While religion often serves as a guide for life’s meaning, love ties us to our humanity on a deeply emotional level. Many pursue it— believing the meaning of life to them is to search for their ‘soulmate’— who they believe they are destined to be with for their life. While some focus on Eros (romantic love), others focus on Philia and Storge (friendship and familial love). Philosophers like Nietzsche suggest that love often comes with suffering, which is undeniably true. Such love—whether Storge, Philia, or Eros—can be one-sided or unreciprocated, leading to inevitable pain. Searching solely for love may be ideal in one’s eyes, despite the inevitable suffering they know they will face. Someone who spends their life loving will often feel anxious, or pressured to be perfect, fearing being left alone. Love, far from being an easily attainable ideal, demands compromise, vulnerability, and mutual effort. It can involve one person only, and these people may focus on self love— looking after themselves. Self love is not selfishness nor narcissism, but the act of setting the tone for how you want to be treated, and how you believe you deserve to be treated. People practice the ways of self love to reduce anxiety, keep a stable mental health, and to focus on having a healthy lifestyle for their body and mind. Many do not pursue love in any of its forms, knowing that it is ultimately conditional, and they may not be drawn towards that.

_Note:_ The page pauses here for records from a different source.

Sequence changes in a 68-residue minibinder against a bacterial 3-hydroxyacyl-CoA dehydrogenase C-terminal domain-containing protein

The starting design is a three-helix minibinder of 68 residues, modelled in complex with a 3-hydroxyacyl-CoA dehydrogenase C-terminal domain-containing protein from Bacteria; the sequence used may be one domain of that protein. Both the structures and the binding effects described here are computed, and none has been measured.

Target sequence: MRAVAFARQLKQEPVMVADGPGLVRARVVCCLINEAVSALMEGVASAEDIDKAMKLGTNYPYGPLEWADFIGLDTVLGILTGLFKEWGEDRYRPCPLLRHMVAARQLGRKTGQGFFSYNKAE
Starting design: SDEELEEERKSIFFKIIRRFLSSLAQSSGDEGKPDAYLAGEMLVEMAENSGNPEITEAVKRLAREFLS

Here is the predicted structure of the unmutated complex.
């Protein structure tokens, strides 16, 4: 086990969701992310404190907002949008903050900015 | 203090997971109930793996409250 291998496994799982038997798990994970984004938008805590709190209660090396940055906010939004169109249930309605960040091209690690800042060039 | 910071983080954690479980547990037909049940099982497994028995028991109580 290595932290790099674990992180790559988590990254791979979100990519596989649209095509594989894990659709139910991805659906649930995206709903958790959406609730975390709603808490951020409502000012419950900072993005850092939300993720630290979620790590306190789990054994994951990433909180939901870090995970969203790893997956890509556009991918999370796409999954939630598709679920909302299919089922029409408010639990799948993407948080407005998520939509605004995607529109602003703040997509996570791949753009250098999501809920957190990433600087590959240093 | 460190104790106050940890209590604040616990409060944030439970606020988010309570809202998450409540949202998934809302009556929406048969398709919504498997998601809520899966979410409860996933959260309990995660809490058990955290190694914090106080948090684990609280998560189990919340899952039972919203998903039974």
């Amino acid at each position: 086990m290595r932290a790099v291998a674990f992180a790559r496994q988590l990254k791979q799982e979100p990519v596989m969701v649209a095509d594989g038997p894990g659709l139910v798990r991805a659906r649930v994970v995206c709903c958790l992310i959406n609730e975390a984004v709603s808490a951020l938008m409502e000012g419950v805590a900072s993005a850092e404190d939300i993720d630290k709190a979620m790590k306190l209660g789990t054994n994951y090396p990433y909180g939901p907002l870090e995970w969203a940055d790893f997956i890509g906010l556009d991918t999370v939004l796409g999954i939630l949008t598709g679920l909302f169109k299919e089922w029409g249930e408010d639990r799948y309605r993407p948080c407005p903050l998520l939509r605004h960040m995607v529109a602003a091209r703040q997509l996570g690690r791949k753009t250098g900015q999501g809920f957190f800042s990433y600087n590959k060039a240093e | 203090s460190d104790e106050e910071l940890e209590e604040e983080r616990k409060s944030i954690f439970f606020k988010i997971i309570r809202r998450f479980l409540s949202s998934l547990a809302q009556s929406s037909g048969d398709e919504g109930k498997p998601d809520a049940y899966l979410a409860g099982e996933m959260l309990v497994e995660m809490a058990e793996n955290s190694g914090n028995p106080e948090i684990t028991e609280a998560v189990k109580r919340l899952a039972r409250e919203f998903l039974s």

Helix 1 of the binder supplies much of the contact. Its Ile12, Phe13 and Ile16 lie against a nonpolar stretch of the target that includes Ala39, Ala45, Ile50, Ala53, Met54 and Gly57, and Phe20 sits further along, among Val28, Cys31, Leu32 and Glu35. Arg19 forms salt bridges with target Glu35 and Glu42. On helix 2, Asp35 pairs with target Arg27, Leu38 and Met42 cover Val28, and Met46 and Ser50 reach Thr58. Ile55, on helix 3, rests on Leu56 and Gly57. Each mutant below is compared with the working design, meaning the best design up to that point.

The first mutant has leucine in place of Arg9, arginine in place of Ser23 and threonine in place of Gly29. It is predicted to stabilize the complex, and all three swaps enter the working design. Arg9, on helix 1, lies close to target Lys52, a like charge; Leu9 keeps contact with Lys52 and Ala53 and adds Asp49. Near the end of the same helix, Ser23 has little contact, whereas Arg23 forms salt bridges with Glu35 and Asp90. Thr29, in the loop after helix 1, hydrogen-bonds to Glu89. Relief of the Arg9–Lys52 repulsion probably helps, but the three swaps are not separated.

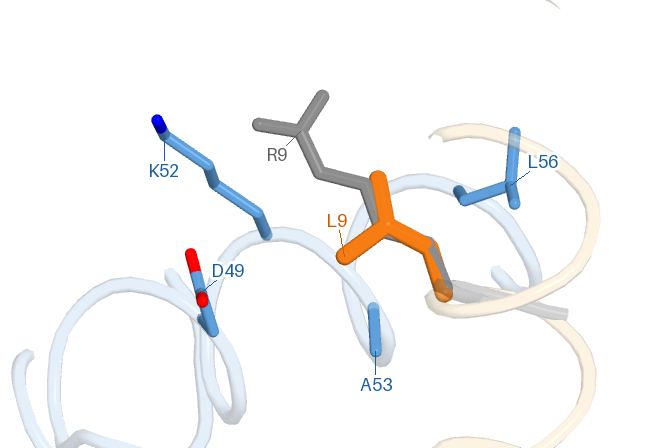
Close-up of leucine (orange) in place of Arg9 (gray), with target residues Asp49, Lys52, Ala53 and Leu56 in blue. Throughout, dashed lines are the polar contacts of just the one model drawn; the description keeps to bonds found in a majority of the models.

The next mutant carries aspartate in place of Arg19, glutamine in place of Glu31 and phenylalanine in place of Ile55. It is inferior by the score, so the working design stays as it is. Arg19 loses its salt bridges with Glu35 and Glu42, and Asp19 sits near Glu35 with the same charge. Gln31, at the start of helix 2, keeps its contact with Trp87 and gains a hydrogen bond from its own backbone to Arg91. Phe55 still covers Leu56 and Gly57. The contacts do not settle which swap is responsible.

I, as a young person, do not yet have an extremely clear meaning to my life. Though, if I had to give an answer, I would say my personal meaning to life is to be recognised and strive to be the best. I come from the ’higher middle class’ of the spectrum I earlier spoke of, and have been granted many opportunities in life— that of which I have focused on taking. To me, life is an opportunity to nurture my mind and channel my intelligence into writing. I will utilise both the experiences of hardships and grief to form my writing. Having my emotions and experiences at my disposal provides a way to achieve my life goal of recognition amongst many. Once I complete the goals I have, and which I will set in the future, I myself will be complete. My life will have found its meaning, and I can move towards passing on to the afterlife in peace and satisfaction.

There is not a singular meaning to life— no fixed answer. Rather, it is what a person makes it. The meaning of life is personal, only able to truly be interpreted if on a personal level. No one can ever fully understand another being‘s answer. The meaning of life is simply an interpretation in millions of forms— unique to everyone and everything. In the end, perhaps the question is not universal but deeply personal: not ‘What is the meaning of life?’ but ‘What gives your life meaning?’